The environment can be broken up into three general categories, as shown in the following diagram:
- Dependencies: the JVM and Python dependencies needed by your code
- Spark Properties: Spark-specific configuration
- Kernel Configuration: other runtime configuration for the Kernel
Dependencies¶
This section provides options for configuring dependencies that should be available when the notebook is executed.
JVM dependencies¶
JVM dependencies can be specified in the familiar
Group, Artifact, Version (or GAV) notation, such
as org.http4s:http4s-core:1.0.0-M16
.
Polynote will resolve and download this dependency, as well as its transitive dependencies, using Coursier. Use the Exclusions section to exclude any pesky transitive dependencies that are causing you problems.
Use the Resolvers section to set up any custom resolvers (e.g., your company's internal resolver). Polynote supports both Maven and Ivy resolvers (the type of resolver can be selected in the dropdown).
Additionally, Polynote supports specifying a URL directly to a jar file - such as file:///home/jars/myCoolLibrary.jar
.
Supported schemas include http
and s3
(if Spark is enabled).
Warning
Note that if you specify a jar directly, Polynote will not resolve any transitive dependencies for this jar. In general, we recommend using GAV coordinates if you can.
Python dependencies¶
Similarly, Polynote allows you to specify Python dependencies using anything supported by pip
This means that you can specify pip dependencies by simply naming them, (e.g., requests
), using a version
(requests==2.25.1
), and even a requirement specifier (requests>=2.25
). You can also pass in a file URL, as long as
it's supported by pip.
You can also specify additional pip resolvers (e.g., your company's internal resolver) in the Resolvers section (select
pip
in the dropdown). Polynote just passes the resolver into pip (using
--extra-index-url
), so be sure your
repository URL works with that.
Polynote creates a virtual environment for your notebook when you specify any pip dependencies. See the python documentation for more details.
Dependency Caching¶
By default, Polynote caches JVM dependencies that are specified with URLs, as well as the virtual environment created for your notebook.

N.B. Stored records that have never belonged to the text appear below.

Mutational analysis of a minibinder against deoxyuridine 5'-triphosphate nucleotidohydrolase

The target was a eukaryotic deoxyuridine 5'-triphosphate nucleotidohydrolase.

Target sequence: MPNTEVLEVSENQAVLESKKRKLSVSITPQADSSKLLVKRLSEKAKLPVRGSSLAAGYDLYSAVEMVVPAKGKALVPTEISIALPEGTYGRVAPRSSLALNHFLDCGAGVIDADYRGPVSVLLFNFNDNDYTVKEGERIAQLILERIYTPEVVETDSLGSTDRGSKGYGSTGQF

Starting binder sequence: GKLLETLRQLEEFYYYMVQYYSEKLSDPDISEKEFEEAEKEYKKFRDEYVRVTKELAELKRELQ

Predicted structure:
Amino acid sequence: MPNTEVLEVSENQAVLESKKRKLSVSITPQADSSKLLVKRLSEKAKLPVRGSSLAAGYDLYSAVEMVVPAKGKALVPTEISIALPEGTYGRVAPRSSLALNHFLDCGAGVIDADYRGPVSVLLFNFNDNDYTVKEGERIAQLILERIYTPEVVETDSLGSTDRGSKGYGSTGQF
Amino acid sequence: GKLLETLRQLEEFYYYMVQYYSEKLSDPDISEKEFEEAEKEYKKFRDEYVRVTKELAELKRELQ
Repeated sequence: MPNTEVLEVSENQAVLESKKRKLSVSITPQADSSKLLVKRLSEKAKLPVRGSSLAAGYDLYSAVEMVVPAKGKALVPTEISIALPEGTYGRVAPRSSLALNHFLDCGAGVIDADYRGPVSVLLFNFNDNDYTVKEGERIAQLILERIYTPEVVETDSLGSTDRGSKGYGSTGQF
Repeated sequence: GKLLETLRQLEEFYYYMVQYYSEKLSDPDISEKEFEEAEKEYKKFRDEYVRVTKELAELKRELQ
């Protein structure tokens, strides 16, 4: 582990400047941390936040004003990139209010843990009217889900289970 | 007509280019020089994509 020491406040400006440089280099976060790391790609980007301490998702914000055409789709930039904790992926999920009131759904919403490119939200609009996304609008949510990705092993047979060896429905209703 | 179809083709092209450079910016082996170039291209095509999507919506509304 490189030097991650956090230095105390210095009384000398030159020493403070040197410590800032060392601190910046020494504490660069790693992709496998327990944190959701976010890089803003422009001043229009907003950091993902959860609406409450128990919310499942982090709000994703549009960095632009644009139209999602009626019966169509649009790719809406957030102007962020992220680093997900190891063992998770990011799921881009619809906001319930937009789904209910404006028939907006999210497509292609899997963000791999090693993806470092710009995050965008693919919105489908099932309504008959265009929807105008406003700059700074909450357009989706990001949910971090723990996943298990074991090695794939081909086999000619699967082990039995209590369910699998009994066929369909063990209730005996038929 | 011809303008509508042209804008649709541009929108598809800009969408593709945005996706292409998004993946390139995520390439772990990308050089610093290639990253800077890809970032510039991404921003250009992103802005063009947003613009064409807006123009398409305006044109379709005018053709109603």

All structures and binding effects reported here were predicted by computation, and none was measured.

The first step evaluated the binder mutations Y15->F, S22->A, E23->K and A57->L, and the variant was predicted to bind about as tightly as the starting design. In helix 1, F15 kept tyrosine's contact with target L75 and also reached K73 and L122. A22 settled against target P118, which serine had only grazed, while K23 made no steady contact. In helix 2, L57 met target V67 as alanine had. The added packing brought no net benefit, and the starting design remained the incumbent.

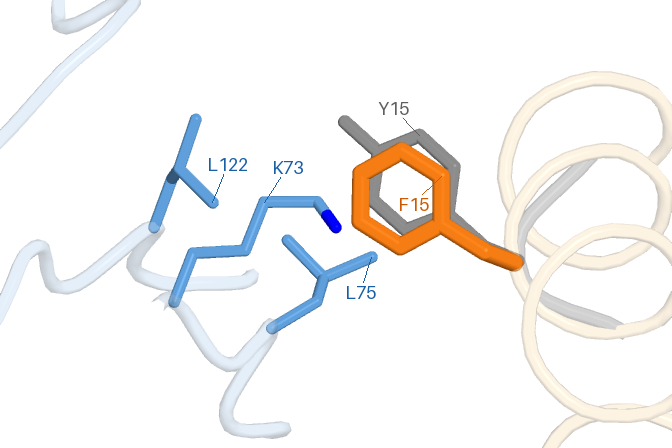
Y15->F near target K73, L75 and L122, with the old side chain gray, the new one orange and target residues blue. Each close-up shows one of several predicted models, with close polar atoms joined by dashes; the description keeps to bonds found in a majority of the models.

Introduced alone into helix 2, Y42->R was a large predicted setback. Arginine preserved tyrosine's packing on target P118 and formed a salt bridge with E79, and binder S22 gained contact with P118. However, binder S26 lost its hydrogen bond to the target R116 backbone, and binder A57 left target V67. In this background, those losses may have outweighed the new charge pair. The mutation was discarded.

You can choose to manually bust the cache by unfolding the Advanced Options pane for your dependency by clicking on the
...
button next to it.
Changing the cache option affects different types of dependencies differently.
- JVM Dependencies
- URL-based dependencies are affected by this setting. If using the cache, Polynote uses the cached file (if present) instead of downloading it again. Conversely, if the cache is disabled for this dependency then Polynote will download the jar anew each time.
- GAV notation dependencies are unaffected by this change (Coursier caches these dependencies itself and we don't expose any way to change that for now)
- Python Dependencies
- Python dependencies are affected by this setting. Since they share a virtual environment for this notebook, bypassing the cache for any Python dependency will bust the cache for all Python dependencies, since this is implmemented as a simple deletion and recreation of the virtual environment.
Feedback requested
If these restrictions are inconvenient for you, please let us know and we can look into improving this feature.
Spark¶
There are two complementary ways to specify Spark properties.
Spark Templates
are sets of related configuration that can be defined in the Server ConfigurationSpark Properties
are key-value pairs that Polynote will insert into the Spark configuration.
For more details on using Spark with Polynote, check out the Spark documentation
Kernel¶
The Kernel configuration contains some miscellaneous configuration that affect the runtime environment of the Kernel.
First, the Scala version can be set (independently of the version running on the server). Currently, only 2.11 and 2.12 are supported (since those are the versions supported by Spark).
Warning
The Scala version you select must match that of your Spark installation. If you're unsure what that is, just leave
it as Default
and Polynote will take care of it for you!
In the second section, you can also add Environment Variables that will be made available to the Kernel process.
Finally, in the last section you can add any additional JVM Arguments that Polynote will set when it launches the Kernel process.